Tunable multi-electron Pancharatnam phase in intensity interferometry

TL;DR

This paper proposes a novel method to generate and detect tunable multi-electron Pancharatnam phases using quantum spin Hall edge states and spin polarized electrodes, revealing a multi-particle Aharonov-Bohm effect in spin space.

Contribution

It introduces a new experimental setup combining QSHE edge states and SPEs to realize and observe multi-electron Pancharatnam phases, which was previously unachievable.

Findings

Demonstrates generation of multi-electron Pancharatnam phase.

Shows robustness of interference pattern against orbital dephasing.

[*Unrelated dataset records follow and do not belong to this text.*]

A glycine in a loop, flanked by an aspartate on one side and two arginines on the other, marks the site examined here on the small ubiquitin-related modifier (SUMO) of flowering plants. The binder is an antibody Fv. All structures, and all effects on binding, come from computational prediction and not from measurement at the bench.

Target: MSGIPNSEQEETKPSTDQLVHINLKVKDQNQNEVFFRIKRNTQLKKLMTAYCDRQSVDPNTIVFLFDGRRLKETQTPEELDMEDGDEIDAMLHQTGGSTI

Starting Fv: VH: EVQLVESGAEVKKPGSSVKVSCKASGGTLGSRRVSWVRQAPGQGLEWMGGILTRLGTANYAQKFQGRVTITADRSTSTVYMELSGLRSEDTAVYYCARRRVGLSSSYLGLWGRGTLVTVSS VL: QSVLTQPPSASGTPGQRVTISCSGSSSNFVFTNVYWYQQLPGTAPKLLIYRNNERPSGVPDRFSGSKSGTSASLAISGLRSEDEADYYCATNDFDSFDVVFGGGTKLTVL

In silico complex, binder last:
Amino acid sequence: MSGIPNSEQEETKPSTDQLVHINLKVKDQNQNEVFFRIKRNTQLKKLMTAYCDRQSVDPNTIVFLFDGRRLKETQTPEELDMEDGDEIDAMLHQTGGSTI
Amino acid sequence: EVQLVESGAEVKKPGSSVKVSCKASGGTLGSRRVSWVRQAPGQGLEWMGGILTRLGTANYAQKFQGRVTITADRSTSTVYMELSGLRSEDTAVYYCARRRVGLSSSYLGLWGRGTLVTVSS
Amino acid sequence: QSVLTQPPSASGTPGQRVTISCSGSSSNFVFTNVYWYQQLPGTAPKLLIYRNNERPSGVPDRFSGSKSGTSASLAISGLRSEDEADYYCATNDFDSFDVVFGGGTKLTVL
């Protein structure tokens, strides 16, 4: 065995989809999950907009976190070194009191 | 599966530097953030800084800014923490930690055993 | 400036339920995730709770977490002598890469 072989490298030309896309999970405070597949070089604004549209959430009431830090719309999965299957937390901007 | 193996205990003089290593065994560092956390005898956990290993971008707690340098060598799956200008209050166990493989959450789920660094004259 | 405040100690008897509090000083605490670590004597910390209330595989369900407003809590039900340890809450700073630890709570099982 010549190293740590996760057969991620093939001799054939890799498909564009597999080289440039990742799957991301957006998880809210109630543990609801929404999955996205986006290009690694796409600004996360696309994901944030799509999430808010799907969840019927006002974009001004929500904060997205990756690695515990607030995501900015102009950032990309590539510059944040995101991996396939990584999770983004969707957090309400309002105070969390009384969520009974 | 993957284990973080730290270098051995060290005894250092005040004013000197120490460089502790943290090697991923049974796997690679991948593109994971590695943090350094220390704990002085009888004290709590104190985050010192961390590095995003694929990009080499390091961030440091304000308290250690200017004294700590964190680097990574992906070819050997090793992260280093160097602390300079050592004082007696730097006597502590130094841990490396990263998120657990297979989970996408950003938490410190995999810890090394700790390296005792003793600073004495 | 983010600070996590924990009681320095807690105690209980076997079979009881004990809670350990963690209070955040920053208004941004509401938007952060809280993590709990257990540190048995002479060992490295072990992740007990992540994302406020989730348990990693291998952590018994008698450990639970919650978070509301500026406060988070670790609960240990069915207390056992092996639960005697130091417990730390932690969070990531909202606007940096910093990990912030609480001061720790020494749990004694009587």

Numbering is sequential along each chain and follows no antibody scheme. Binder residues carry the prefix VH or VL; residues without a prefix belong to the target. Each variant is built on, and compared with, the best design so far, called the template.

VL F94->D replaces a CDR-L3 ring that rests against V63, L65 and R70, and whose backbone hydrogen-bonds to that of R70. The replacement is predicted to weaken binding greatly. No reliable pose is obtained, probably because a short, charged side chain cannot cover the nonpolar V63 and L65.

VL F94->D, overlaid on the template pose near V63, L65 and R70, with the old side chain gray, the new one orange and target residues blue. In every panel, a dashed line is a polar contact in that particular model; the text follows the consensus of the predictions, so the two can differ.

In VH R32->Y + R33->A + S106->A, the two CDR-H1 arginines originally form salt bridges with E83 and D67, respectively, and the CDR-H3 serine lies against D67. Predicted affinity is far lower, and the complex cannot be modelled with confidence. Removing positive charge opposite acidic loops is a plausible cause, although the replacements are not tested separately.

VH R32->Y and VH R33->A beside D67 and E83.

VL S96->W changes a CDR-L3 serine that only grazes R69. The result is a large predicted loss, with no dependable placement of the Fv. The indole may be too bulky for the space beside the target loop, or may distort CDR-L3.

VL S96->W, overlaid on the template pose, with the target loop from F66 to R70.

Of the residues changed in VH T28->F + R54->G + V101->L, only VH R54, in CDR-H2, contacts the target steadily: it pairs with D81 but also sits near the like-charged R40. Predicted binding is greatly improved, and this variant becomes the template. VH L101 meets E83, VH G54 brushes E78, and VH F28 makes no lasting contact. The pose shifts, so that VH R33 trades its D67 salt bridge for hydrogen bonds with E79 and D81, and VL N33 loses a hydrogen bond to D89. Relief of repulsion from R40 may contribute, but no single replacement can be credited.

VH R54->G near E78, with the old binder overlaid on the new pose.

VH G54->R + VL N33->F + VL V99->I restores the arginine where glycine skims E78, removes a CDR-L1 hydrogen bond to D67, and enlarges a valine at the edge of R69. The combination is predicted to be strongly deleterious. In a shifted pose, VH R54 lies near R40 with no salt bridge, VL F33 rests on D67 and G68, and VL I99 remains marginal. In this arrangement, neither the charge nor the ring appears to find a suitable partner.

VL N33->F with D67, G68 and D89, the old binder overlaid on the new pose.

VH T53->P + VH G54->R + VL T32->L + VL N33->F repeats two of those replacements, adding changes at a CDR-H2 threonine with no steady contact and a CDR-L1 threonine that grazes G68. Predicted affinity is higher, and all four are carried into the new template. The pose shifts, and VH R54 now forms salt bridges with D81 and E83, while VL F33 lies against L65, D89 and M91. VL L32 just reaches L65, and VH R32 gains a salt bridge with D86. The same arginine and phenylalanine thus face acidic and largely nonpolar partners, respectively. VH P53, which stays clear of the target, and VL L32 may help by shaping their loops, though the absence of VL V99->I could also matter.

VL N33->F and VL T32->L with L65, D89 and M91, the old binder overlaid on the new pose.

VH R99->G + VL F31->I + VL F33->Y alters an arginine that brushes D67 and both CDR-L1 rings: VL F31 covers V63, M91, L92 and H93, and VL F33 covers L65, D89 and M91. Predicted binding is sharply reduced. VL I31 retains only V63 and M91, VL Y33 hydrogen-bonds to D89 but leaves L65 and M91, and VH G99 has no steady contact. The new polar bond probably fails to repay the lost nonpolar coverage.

Reveals a multi-particle Aharonov-Bohm effect in spin space.

Abstract

Pancharatnam phase was discovered in the context of polarization optics in nineteen fifties. However, its full realization in quantum many-body systems still eludes us. This is primarily due to the fact that electron spin is not easily tunable. In the present proposal, we suggest that edge states of quantum spin Hall effect (QSHE) in conjunction with spin polarized electrodes (SPE) provide us with a unique opportunity to explore the Pancharatnam phase. We demonstrate the possibility of generating and detecting the multi-electron version of this phase that can as well be interpreted as multi-particle Aharonov-Bohm (A-B) effect in spin space arising solely due to spin dynamics. We further show that our proposed set-up leads to a robust interference pattern which survives orbital dephasing.